First, we teach them to love God with all their hearts and to believe in Jesus Christ as the only Savior. God is sovereign. He rules the nations. We must submit to Him. Because His nature is Triune, He calls us to relationship and family and society and calls it good. We must bear His image in these bonds. When we sin and break fellowship, His Son offers forgiveness and peace. That is the evangel. We must repent and believe and receive and walk in Christ. Any attempts at peace among men without Him will not work for long.

Second, we teach them history. We’re learning where we came from and the many blessings that we all enjoy because men in previous generations worked and served to give us a good foundation. As Samuel Johnson put it,

A contempt of the monuments and the wisdom of the past, may be justly reckoned one of the reigning follies of these days, to which pride and idleness have equally contributed.

We benefit from their wisdom, watching them work through why they wanted what they did and what problems they envisioned. It profits us to read their arguments about states and nations and what forms of government would make a better union and what challenges come to those governments.

But beyond the content of the curriculum, we also make them read a lot of it. We ask them to memorize Latin and write multiple papers each week and participate in the discussion.
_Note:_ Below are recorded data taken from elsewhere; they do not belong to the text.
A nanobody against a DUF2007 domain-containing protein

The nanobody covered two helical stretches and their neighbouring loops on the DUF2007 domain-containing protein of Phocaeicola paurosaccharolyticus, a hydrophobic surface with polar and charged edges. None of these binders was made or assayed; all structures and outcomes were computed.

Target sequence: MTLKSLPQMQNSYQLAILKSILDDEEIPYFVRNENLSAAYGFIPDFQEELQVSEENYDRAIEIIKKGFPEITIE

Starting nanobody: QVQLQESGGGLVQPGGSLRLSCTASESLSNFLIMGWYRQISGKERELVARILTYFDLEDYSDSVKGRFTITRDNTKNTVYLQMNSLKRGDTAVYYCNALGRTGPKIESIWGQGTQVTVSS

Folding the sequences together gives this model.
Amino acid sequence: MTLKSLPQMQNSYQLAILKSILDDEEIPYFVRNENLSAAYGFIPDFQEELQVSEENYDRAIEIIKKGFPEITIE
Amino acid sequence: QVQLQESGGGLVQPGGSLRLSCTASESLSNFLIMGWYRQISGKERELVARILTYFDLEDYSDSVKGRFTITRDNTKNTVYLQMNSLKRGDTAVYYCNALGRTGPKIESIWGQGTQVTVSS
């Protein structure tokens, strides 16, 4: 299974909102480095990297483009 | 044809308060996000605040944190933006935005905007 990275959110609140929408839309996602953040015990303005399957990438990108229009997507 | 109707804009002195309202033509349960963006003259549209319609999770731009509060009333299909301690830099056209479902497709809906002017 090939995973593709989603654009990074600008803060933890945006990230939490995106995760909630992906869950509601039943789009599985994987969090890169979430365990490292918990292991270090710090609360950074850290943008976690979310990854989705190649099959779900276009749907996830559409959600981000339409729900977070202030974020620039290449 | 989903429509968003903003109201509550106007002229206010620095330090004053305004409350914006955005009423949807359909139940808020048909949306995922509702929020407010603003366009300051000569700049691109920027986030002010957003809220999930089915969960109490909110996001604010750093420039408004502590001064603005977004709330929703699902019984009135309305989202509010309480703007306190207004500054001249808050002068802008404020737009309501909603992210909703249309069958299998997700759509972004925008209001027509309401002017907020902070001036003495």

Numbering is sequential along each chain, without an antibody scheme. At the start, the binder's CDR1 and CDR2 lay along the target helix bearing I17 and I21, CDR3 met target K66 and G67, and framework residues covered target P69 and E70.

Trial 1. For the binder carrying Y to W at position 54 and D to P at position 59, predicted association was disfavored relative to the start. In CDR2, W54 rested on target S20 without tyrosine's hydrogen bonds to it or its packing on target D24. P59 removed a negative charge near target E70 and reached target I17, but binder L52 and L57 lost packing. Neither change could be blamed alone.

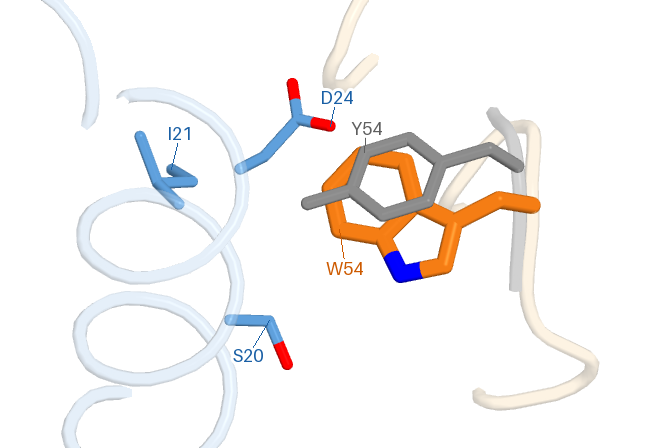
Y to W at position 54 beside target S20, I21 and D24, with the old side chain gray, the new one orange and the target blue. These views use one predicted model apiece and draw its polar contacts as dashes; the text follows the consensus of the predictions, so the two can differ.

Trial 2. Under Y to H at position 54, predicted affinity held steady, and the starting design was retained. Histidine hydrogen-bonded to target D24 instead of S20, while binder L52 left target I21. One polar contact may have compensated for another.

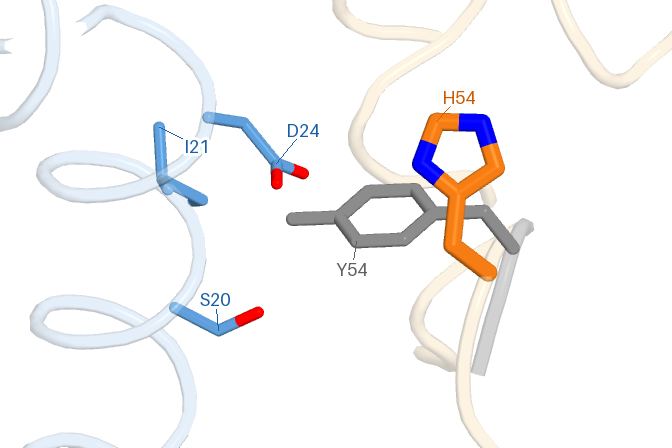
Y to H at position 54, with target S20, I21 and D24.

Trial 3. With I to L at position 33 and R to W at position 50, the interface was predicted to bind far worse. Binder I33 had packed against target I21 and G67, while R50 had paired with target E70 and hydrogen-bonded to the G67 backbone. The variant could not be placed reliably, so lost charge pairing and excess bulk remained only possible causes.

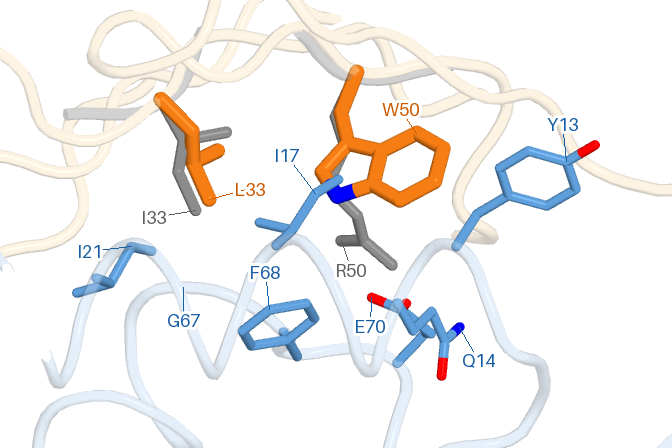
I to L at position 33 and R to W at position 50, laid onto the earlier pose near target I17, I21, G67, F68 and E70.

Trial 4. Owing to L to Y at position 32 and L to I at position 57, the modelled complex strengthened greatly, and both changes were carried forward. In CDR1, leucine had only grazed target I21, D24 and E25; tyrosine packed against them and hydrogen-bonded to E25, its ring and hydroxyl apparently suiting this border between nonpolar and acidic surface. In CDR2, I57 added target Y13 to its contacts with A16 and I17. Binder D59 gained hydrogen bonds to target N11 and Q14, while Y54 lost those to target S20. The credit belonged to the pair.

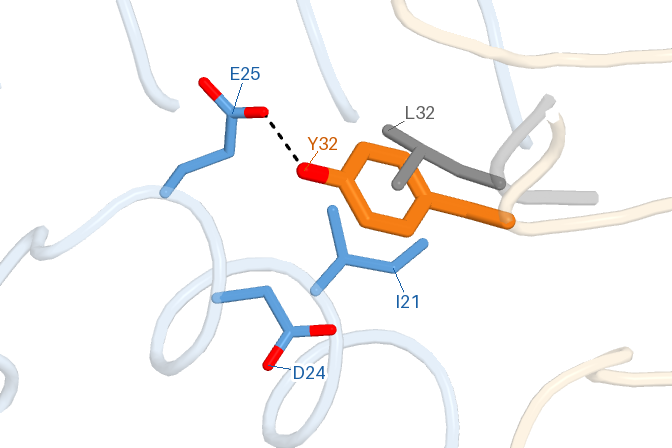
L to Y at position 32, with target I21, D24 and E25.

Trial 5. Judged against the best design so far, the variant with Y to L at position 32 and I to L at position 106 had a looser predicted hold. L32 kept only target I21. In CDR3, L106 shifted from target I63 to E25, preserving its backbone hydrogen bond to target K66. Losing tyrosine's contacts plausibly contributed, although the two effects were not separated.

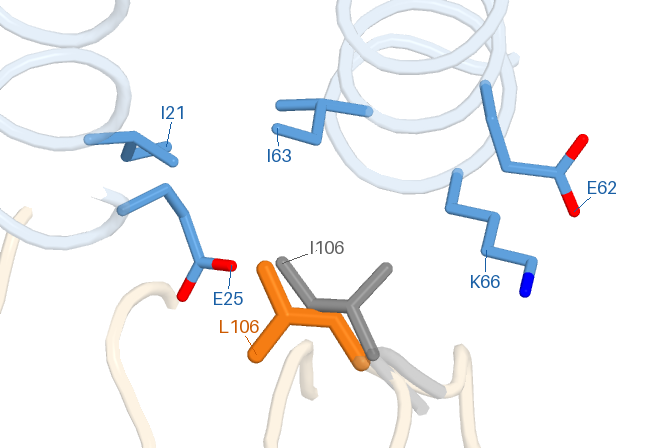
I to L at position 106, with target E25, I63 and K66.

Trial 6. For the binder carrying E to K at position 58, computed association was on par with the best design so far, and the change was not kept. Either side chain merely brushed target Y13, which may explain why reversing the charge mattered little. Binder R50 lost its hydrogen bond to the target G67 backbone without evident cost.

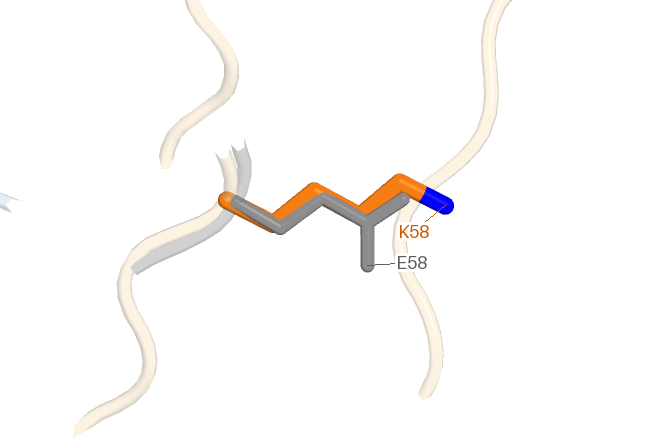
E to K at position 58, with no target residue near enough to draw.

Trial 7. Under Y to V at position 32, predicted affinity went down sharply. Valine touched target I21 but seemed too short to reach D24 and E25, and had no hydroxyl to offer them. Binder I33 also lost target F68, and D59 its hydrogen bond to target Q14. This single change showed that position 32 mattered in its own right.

And then we tell them that they are not entitled to a good grade even if they work hard. They are not entitled to graded papers which are red ink free zones. They are not entitled to have everything exactly the same as their fellow classmates. This isn’t mean, but it is surprisingly political. This is part of what it means to be free.

The solution to our national woes starts with the Spirit. We can glean wisdom from history. And the responsibility for it is individual. We cannot keep expecting others, especially experts or professionals or legislators or judges or presidents, to fix it for us. We must work on what is in front of us, be faithful in the little we’ve been given, and a generation of willing workers will, by God’s grace, at least challenge the laziness that be.